Extracted data entries:
........
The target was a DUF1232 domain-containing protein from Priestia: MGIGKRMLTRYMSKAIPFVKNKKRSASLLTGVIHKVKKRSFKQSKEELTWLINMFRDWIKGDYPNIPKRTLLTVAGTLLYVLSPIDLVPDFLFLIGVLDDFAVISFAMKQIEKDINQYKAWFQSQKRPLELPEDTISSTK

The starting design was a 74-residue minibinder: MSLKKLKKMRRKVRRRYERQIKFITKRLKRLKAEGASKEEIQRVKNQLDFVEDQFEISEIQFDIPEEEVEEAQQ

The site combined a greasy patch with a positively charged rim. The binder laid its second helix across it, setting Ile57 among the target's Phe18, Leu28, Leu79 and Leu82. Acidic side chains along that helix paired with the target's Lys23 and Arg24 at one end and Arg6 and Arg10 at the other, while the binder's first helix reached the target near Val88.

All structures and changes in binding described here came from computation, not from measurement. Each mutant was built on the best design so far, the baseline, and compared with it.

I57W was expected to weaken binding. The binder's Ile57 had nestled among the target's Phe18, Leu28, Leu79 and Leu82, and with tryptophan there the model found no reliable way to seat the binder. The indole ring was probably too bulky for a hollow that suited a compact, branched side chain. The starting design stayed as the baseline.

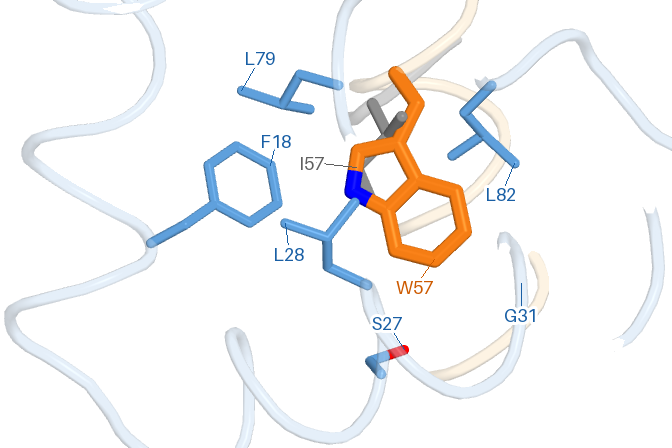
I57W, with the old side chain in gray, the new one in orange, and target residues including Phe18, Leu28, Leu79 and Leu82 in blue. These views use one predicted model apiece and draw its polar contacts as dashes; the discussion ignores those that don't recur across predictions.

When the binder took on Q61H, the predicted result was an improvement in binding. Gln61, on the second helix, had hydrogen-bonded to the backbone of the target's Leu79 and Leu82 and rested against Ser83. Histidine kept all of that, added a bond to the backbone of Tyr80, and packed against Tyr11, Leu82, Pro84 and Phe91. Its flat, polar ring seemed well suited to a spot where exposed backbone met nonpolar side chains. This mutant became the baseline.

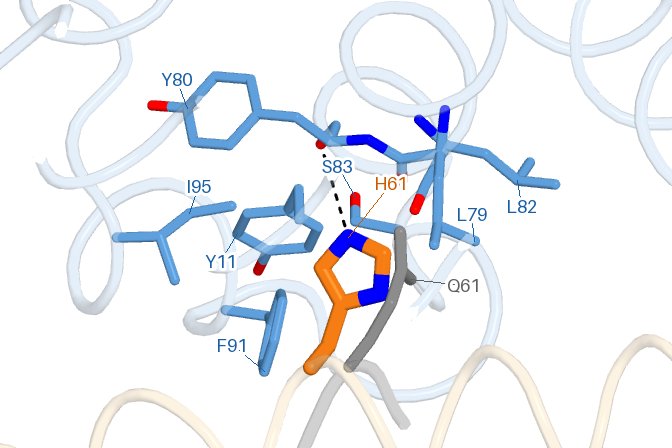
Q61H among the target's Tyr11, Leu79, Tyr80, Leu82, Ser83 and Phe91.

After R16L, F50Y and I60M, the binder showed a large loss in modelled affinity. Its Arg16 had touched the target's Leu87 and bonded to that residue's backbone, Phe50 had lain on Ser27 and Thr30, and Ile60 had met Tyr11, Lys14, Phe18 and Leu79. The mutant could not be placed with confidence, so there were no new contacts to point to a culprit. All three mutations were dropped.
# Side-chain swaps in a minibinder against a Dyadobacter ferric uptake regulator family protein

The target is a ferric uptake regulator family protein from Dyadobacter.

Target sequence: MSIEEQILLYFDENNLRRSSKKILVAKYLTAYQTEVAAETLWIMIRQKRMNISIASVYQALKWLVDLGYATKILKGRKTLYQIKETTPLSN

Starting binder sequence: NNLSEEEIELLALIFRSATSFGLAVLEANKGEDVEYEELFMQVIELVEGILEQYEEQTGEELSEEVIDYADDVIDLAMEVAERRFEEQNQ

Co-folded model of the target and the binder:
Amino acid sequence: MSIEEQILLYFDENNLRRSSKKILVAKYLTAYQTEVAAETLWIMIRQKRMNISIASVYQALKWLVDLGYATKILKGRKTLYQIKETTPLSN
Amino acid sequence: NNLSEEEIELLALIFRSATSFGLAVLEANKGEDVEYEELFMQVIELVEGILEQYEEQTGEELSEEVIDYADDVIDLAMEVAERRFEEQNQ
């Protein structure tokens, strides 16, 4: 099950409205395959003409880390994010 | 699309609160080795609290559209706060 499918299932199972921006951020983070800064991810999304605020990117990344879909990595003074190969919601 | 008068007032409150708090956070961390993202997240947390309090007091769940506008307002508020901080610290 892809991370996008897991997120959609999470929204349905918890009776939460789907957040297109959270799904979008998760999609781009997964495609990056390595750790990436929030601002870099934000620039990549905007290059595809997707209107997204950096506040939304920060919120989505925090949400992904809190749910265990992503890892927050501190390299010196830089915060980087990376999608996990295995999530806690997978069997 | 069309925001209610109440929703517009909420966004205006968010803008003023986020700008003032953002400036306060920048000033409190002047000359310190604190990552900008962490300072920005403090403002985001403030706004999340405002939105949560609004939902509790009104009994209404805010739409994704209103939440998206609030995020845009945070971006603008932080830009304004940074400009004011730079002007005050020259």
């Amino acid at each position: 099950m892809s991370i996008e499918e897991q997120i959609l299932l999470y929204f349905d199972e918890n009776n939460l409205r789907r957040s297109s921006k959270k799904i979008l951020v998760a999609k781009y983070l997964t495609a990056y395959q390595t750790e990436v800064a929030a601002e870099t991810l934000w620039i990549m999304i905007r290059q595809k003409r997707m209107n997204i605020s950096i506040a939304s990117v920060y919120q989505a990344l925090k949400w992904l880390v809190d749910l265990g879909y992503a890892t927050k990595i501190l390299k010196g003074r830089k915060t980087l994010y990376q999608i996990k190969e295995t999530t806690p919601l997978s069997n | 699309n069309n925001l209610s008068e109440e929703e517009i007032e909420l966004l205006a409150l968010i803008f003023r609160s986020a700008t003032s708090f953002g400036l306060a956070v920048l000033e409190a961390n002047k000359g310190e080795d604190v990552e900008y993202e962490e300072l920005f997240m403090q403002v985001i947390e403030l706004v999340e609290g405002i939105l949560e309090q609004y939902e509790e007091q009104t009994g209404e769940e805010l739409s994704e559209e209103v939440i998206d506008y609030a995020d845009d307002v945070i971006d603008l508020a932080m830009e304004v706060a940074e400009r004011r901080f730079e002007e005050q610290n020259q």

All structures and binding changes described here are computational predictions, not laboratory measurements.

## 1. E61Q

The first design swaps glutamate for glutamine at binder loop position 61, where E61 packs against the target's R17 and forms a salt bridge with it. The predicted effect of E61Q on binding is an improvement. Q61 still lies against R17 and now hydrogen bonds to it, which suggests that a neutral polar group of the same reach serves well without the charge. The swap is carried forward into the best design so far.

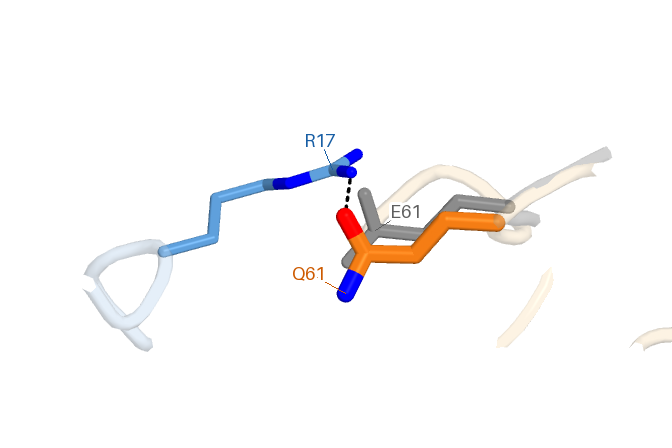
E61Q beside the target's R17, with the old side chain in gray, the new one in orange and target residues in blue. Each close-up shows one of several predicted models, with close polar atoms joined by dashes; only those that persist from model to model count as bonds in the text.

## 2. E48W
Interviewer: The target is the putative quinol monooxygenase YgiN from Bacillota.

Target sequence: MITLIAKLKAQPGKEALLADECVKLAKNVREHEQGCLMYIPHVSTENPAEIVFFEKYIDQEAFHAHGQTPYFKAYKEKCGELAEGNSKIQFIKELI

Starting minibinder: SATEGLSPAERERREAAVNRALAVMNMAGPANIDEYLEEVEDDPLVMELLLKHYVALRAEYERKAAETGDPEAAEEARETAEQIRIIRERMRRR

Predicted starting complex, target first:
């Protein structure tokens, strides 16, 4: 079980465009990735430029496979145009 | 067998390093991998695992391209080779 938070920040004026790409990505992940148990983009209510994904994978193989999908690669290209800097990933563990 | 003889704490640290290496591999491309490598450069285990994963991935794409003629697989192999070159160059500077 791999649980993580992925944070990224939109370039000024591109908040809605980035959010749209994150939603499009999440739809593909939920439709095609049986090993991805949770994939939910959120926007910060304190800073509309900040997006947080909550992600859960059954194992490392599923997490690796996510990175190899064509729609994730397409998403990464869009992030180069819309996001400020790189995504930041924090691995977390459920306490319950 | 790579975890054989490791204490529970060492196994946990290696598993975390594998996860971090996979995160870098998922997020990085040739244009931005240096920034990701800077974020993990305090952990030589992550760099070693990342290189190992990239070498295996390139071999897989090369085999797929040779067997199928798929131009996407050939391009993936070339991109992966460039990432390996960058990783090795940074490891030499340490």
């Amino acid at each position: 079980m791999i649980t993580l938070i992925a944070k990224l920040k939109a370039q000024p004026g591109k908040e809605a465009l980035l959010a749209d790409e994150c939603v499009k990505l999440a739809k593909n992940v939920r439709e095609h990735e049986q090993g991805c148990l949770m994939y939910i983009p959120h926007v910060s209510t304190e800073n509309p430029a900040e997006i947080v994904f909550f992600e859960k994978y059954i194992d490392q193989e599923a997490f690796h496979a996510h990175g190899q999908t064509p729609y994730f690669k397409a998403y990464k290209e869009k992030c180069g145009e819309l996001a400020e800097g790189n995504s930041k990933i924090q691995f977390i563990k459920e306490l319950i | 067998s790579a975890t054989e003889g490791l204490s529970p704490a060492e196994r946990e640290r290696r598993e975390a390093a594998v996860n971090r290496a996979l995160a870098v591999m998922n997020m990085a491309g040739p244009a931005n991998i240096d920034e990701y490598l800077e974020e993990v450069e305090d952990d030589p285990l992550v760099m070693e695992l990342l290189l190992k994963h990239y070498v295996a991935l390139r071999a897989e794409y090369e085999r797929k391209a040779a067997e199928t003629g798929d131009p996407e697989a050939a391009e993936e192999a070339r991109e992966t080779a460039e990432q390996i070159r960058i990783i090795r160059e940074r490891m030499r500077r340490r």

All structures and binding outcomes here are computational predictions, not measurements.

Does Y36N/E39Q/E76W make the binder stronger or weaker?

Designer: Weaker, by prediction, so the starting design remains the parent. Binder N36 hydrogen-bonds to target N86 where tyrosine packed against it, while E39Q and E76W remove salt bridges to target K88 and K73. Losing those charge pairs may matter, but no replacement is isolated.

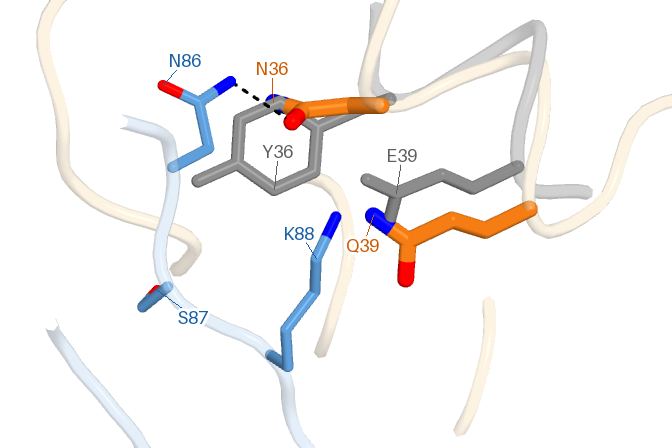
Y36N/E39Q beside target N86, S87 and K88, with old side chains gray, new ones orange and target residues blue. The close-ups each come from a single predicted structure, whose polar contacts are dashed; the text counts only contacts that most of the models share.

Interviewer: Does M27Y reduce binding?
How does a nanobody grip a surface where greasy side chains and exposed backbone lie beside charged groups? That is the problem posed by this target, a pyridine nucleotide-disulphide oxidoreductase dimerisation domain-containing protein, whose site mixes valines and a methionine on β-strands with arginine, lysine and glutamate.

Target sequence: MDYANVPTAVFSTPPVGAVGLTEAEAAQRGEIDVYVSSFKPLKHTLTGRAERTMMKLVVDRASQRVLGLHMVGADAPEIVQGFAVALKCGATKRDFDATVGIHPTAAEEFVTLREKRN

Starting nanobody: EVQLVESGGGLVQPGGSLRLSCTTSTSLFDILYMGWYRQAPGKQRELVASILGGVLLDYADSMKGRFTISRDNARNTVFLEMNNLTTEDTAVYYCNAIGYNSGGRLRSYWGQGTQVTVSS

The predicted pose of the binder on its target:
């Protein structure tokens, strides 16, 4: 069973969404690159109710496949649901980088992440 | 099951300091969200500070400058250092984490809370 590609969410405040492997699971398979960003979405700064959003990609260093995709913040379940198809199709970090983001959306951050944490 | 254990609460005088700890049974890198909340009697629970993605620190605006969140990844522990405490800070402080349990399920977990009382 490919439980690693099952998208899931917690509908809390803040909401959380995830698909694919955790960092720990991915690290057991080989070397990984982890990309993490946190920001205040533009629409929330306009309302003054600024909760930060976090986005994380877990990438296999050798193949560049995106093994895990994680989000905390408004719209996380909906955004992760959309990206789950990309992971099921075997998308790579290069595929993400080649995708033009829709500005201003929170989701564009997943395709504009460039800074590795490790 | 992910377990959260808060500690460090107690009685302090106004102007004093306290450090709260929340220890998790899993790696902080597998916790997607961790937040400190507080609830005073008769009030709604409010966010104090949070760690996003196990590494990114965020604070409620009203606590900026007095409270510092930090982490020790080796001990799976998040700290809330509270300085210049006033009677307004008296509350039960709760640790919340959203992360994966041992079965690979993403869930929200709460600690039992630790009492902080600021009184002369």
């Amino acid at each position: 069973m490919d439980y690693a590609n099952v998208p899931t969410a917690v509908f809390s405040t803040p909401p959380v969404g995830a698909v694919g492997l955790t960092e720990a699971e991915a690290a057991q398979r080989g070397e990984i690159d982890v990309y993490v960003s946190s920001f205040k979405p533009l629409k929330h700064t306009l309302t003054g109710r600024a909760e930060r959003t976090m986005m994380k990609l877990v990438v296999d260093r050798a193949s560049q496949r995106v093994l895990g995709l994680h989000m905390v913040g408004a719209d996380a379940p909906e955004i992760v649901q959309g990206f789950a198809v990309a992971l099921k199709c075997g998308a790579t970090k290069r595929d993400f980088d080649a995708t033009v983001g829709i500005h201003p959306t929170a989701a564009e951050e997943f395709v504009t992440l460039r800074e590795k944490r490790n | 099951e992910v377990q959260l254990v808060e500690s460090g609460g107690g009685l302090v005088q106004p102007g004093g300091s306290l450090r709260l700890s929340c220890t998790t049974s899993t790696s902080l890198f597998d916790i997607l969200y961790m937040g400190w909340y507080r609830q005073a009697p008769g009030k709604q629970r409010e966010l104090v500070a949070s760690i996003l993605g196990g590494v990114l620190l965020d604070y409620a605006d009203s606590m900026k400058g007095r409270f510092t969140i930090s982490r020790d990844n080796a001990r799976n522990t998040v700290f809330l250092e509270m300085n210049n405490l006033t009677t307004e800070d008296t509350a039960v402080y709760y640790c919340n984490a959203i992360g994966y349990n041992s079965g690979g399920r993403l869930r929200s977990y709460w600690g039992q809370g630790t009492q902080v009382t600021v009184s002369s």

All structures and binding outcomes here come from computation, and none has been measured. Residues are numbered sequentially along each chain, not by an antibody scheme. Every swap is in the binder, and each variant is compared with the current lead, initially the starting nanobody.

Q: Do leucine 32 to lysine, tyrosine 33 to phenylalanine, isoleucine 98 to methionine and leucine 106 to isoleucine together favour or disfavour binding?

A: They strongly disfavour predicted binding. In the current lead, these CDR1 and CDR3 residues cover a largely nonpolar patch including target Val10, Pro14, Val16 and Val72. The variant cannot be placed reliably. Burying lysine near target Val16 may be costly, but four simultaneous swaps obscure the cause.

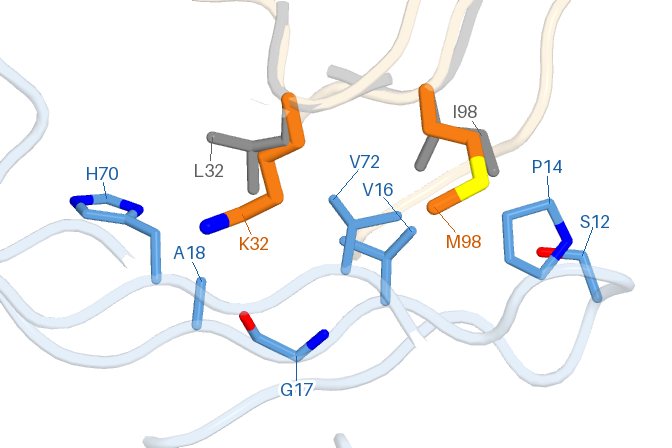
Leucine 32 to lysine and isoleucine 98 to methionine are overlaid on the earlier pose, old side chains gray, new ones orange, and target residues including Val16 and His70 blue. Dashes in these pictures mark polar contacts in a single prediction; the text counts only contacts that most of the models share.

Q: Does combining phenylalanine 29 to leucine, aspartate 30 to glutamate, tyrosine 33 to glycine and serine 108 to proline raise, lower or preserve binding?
........
YOUR INSTRUCTIONS -> Would you copy the lines above exactly, starting with the one that has "I57W was expected" and ending with the one that has "I57W, with the", both included, without the pictures?

PROBLEM SOLUTION ->
I57W was expected to weaken binding. The binder's Ile57 had nestled among the target's Phe18, Leu28, Leu79 and Leu82, and with tryptophan there the model found no reliable way to seat the binder. The indole ring was probably too bulky for a hollow that suited a compact, branched side chain. The starting design stayed as the baseline.

I57W, with the old side chain in gray, the new one in orange, and target residues including Phe18, Leu28, Leu79 and Leu82 in blue. These views use one predicted model apiece and draw its polar contacts as dashes; the discussion ignores those that don't recur across predictions.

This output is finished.